Que la vida pueda ser celebrada es fundamental para poder vivir la resurrección de Jesús. No se trata de diversión, sino de honradez con la realidad. Y la realidad es que, a pesar de los pesares, podemos reconocer, junto con otros, lo bueno y lo positivo en cosas pequeñas y grandes. Y esto es lo que celebramos. Esa honradez con lo bueno de la realidad es la de Jesús cuando se alegra de que el Padre haya revelado los misterios del Reino, no a los sabios y prudentes, sino a «los pequeños» y cuando celebra la vida dando de comer y prometiendo el «pan de vida».

Ese gozo es posible también hoy. Es el gozo de las comunidades que, pese a todo, se reúnen para cantar, para mostrar que están contentos y que, por esto, celebran la eucaristía. Para ser honrados con su propia vida sienten que también tienen que celebrarla. Fue también el gozo de Mons. Romero que, pese a estar acosado por todos lados, se llenaba de gozo visitando las comunidades y exclamaba: «Con este pueblo no cuesta ser buen pastor». Le costó la vida. Pero el pueblo le otorgó un gozo que nadie le pudo quitar. Y en ese gozo se le hizo históricamente presente el triunfo de la resurrección.

 

 

Conclusión

1. Lo que mantiene la originalidad del cristianismo es la relación Dios-pobres. Esa relación constituye la buena noticia. Cristológicamente, el referente de Jesús es el mundo de los pobres. Esa referencia, que con la resurrección cobra nuevas dimensiones, es esencial a lo meta-paradigmático.

2. Desde esta perspectiva se comprende la universalización de Jesús.

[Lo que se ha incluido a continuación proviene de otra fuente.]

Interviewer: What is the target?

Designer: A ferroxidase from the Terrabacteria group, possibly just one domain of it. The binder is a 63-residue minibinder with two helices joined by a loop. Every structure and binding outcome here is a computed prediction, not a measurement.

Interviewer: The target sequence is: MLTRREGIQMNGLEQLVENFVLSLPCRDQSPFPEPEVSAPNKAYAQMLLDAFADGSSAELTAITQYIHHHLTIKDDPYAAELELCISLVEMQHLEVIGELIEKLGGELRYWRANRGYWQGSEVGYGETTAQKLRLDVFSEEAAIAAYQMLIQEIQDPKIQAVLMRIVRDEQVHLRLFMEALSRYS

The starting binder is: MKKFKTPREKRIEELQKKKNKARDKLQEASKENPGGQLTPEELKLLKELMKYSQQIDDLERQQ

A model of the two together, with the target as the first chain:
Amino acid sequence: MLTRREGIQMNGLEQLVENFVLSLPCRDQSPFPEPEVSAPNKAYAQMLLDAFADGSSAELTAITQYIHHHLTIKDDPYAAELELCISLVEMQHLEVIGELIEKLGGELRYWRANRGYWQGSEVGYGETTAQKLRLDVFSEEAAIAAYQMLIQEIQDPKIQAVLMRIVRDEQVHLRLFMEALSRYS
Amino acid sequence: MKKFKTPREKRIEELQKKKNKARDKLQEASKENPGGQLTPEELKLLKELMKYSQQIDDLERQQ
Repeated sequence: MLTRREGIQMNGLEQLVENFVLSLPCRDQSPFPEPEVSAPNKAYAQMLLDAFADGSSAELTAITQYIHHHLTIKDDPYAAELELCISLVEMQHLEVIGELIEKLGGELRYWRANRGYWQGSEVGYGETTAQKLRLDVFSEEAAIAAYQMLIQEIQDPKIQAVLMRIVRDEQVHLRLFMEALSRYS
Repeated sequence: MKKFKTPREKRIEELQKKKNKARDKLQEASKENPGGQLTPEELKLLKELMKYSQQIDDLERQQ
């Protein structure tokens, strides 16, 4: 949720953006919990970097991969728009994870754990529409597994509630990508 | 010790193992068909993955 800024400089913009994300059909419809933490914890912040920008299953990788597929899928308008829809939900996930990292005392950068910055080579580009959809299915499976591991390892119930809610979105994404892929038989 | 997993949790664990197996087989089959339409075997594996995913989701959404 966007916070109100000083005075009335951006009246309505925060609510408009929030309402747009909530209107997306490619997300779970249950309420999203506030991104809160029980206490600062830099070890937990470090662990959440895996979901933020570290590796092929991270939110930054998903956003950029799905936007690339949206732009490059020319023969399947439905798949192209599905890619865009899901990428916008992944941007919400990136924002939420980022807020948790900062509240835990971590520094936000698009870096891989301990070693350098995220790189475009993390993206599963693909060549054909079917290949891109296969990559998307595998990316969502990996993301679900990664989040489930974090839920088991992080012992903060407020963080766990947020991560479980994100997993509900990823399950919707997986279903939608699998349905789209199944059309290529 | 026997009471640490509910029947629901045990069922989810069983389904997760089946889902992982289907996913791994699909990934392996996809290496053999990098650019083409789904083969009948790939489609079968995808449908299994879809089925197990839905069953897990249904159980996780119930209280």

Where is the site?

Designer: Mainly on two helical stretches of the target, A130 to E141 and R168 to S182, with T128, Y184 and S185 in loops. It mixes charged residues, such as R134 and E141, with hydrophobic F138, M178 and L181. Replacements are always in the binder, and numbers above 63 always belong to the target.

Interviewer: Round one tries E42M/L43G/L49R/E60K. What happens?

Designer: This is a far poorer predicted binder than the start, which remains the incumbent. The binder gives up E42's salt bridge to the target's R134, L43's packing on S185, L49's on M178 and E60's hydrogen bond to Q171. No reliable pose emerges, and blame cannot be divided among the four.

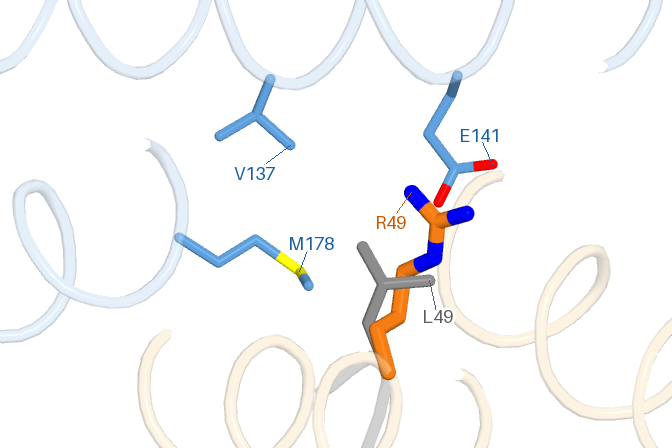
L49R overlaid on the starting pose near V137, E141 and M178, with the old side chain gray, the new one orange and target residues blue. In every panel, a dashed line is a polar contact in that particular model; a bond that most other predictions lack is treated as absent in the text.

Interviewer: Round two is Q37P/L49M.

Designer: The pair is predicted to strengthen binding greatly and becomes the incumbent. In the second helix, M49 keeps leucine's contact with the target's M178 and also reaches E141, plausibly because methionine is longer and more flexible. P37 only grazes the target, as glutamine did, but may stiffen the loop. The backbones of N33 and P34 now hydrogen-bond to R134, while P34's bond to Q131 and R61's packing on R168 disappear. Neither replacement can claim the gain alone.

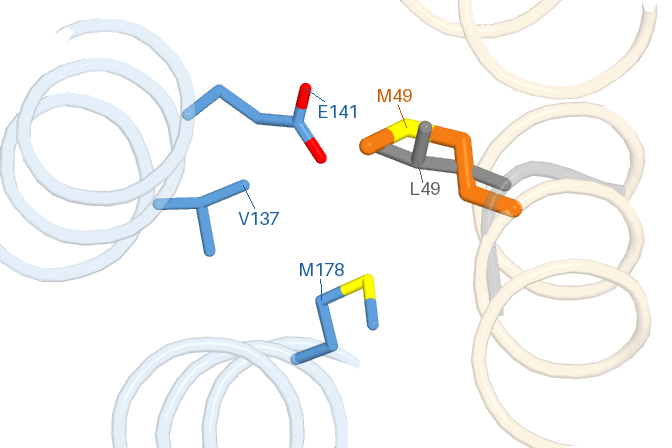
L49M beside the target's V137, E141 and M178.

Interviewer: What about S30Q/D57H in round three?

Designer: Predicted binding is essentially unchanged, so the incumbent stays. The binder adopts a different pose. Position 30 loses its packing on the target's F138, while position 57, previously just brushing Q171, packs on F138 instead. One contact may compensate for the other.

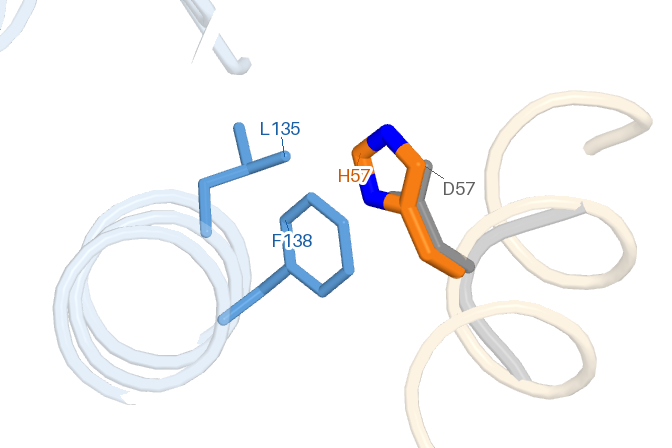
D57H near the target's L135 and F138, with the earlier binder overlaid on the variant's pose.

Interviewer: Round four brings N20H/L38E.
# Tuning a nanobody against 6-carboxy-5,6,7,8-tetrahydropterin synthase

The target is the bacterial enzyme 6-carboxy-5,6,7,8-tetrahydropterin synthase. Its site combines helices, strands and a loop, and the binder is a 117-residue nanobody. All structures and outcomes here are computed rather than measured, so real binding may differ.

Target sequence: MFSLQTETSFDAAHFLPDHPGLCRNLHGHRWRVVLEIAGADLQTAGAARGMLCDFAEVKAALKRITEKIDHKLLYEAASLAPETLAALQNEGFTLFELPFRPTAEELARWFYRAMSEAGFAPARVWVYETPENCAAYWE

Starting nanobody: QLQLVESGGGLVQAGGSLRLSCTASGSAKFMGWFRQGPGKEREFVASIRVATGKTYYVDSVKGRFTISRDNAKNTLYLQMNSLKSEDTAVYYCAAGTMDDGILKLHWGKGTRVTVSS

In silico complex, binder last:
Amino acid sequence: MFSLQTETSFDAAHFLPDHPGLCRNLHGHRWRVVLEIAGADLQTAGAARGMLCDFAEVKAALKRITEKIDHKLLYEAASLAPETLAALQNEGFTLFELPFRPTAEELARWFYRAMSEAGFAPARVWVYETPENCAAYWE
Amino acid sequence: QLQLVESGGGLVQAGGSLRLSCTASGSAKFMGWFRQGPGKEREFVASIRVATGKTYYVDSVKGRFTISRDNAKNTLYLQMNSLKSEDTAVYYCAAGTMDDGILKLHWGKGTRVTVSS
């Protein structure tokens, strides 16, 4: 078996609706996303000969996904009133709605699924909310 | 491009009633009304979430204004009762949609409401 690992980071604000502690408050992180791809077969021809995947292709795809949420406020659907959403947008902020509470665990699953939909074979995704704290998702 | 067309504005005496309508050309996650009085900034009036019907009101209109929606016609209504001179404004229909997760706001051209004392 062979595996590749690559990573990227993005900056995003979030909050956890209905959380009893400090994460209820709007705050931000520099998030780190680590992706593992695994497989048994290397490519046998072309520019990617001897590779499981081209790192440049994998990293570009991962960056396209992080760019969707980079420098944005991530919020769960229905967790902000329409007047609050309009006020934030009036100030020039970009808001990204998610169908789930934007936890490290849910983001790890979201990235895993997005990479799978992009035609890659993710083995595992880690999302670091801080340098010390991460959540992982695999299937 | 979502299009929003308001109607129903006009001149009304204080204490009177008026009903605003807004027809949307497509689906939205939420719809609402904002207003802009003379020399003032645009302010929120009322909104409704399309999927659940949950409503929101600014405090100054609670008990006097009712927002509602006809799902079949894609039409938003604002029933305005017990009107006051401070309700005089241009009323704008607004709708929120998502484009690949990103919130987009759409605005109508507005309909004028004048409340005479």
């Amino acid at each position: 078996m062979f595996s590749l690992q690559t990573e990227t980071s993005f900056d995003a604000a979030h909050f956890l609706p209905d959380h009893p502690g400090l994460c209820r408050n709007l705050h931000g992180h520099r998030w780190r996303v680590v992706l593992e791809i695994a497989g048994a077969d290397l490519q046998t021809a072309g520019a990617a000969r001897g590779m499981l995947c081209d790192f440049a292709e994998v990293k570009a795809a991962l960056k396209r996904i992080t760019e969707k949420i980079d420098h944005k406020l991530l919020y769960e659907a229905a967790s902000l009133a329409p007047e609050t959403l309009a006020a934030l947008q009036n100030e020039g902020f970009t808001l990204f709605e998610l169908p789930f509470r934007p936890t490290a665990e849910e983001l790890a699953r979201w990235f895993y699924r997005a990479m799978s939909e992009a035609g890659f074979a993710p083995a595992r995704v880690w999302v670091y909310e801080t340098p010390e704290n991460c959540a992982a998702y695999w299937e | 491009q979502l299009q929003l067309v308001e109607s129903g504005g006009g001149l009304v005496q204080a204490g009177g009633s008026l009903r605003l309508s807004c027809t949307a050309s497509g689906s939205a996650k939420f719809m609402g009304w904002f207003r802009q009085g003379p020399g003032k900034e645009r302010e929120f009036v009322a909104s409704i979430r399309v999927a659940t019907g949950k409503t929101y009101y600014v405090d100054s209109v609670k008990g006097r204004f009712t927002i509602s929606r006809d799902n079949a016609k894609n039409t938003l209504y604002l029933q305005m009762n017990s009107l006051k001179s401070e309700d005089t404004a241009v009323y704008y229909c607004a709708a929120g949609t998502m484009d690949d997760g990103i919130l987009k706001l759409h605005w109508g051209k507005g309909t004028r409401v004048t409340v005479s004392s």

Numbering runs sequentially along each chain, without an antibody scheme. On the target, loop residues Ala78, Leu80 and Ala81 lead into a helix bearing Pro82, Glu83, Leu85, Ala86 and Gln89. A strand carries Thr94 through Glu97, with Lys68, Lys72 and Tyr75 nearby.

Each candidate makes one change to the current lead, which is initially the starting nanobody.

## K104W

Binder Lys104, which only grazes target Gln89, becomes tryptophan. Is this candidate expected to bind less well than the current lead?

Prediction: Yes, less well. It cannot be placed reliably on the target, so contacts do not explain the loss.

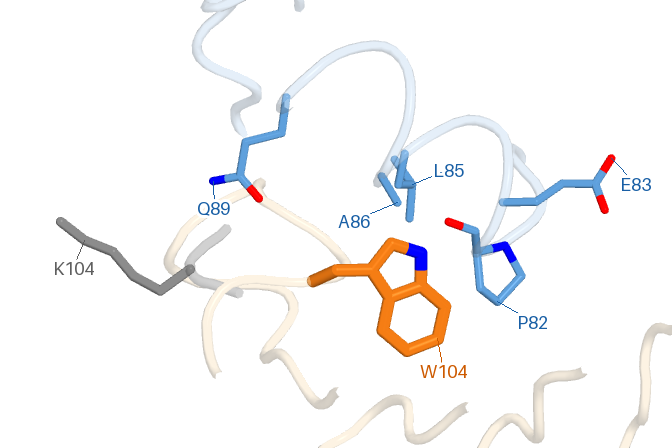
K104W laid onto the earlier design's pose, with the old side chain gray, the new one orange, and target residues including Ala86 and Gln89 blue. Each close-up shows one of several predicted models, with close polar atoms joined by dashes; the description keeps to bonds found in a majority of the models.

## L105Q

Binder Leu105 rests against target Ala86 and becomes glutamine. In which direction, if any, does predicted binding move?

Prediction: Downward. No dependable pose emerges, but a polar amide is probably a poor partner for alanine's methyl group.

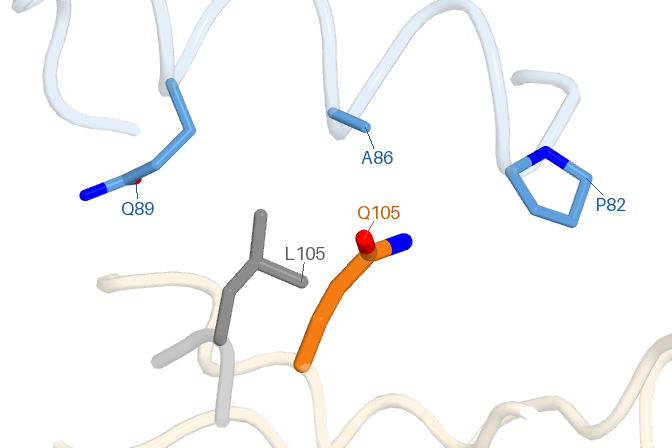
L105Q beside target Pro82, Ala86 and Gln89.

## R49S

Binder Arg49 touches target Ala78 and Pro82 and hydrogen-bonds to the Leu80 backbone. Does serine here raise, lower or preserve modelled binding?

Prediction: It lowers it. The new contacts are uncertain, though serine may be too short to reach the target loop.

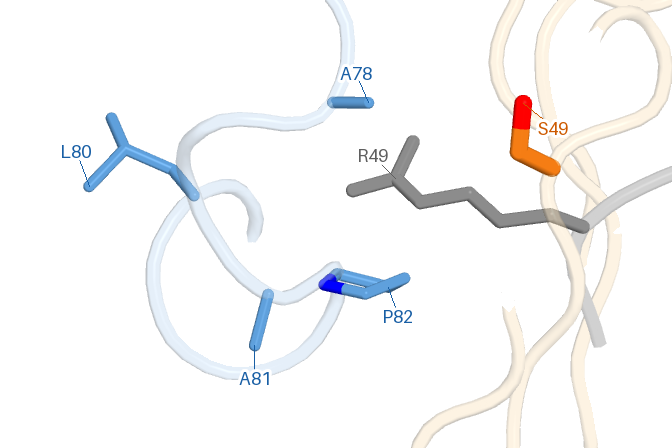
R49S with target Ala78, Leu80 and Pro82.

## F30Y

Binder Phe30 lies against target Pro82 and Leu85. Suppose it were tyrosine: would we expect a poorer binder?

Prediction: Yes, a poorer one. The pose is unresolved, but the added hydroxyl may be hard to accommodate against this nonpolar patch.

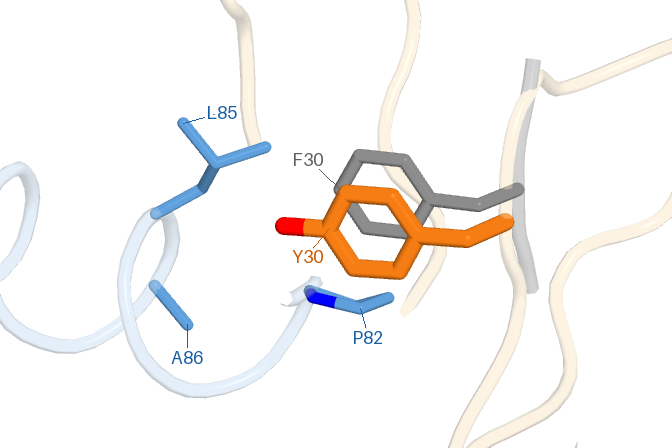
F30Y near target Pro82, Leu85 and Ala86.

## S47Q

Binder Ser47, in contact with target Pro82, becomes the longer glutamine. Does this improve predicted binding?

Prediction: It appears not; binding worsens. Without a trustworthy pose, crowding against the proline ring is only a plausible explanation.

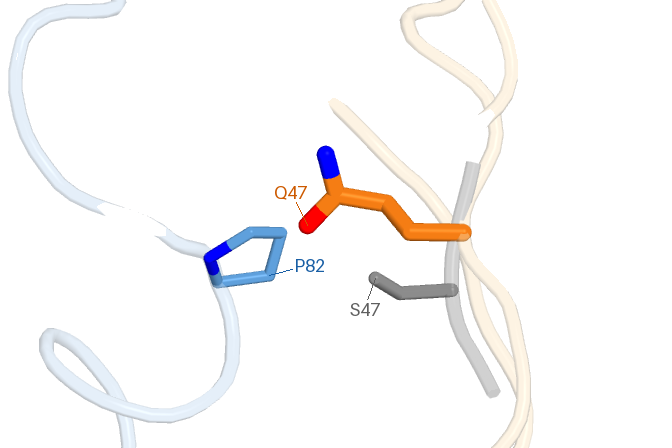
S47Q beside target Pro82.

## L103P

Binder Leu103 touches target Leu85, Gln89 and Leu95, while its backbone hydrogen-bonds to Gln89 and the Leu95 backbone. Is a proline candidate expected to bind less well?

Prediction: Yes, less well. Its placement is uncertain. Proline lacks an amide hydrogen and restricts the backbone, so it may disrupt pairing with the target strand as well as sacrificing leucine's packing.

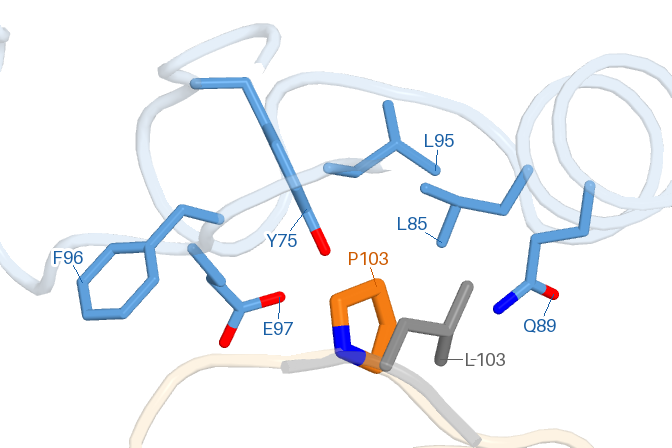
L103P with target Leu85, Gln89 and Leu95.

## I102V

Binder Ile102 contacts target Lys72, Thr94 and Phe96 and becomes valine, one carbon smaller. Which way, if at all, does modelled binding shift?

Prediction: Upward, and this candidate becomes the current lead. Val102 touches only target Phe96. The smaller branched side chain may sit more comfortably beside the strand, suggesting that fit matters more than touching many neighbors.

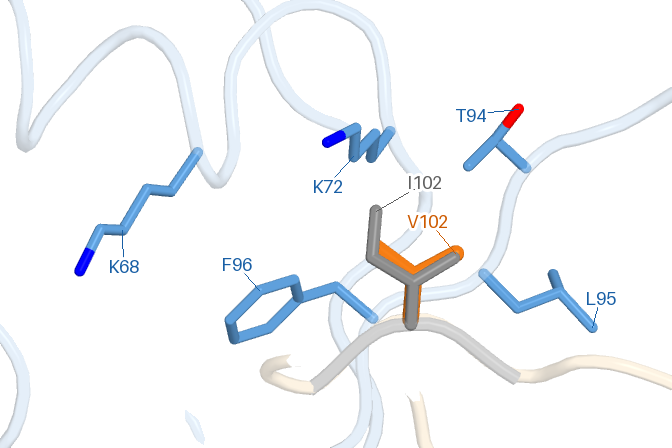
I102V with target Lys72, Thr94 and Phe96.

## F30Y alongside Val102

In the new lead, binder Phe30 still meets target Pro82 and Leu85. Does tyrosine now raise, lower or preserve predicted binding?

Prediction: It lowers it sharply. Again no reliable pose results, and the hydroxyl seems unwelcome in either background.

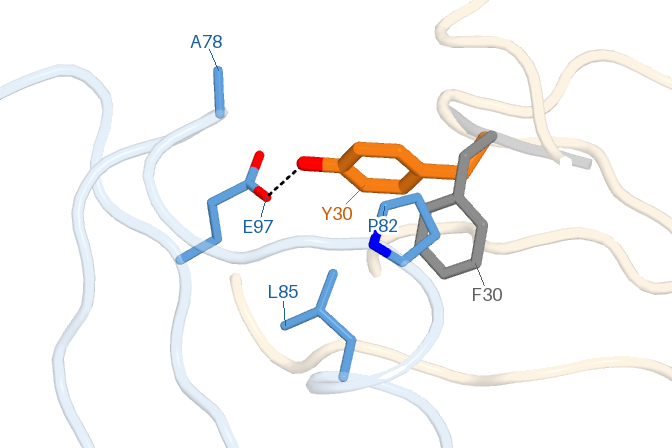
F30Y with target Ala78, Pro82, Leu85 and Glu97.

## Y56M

Su fundamento consiste en que Jesús, para ser buena noticia, sólo necesita hacerse sarx, asumir la condición débil del ser humano. Dios asume la humanidad de Jesús para expresarse y, al expresarse, al decir su Palabra, crea esa humanidad. «Lo humano sin añadidos» es lo que hace presente a Dios, y no el pertenecer a una u otra tribu de Israel, ni el ser varón o mujer, ni el ser judío, griego o maya. Pero, aunque los «añadidos» no son necesarios, sí lo son las «concreciones»: misericordia, fidelidad, entrega, solidaridad.

3. En lo cósmico -lo universal de lo humano, ensanchado más allá de lo humano- puede participar cualquier hombre o mujer de cualquier religión. El diálogo interreligioso debiera, pues, ser lo evidente. Y sin embargo, en ese «Cristo cósmico», si integra centralmente a Jesús de Nazaret, hay algo específico: su referencia esencial a los pobres y las consiguientes «concreciones». Universalidad y cosmicidad sin referencia a los pobres no puede llevarse a cabo en nombre de la fe cristiana.

4. Para la evangelización esto supone la voluntad de ser real en un mundo de pobres, de anunciar a Jesús como la buena noticia de Dios a ellos. Sólo desde ahí es posible abordar otras dimensiones de la evangelización y, en especial, la inculturación.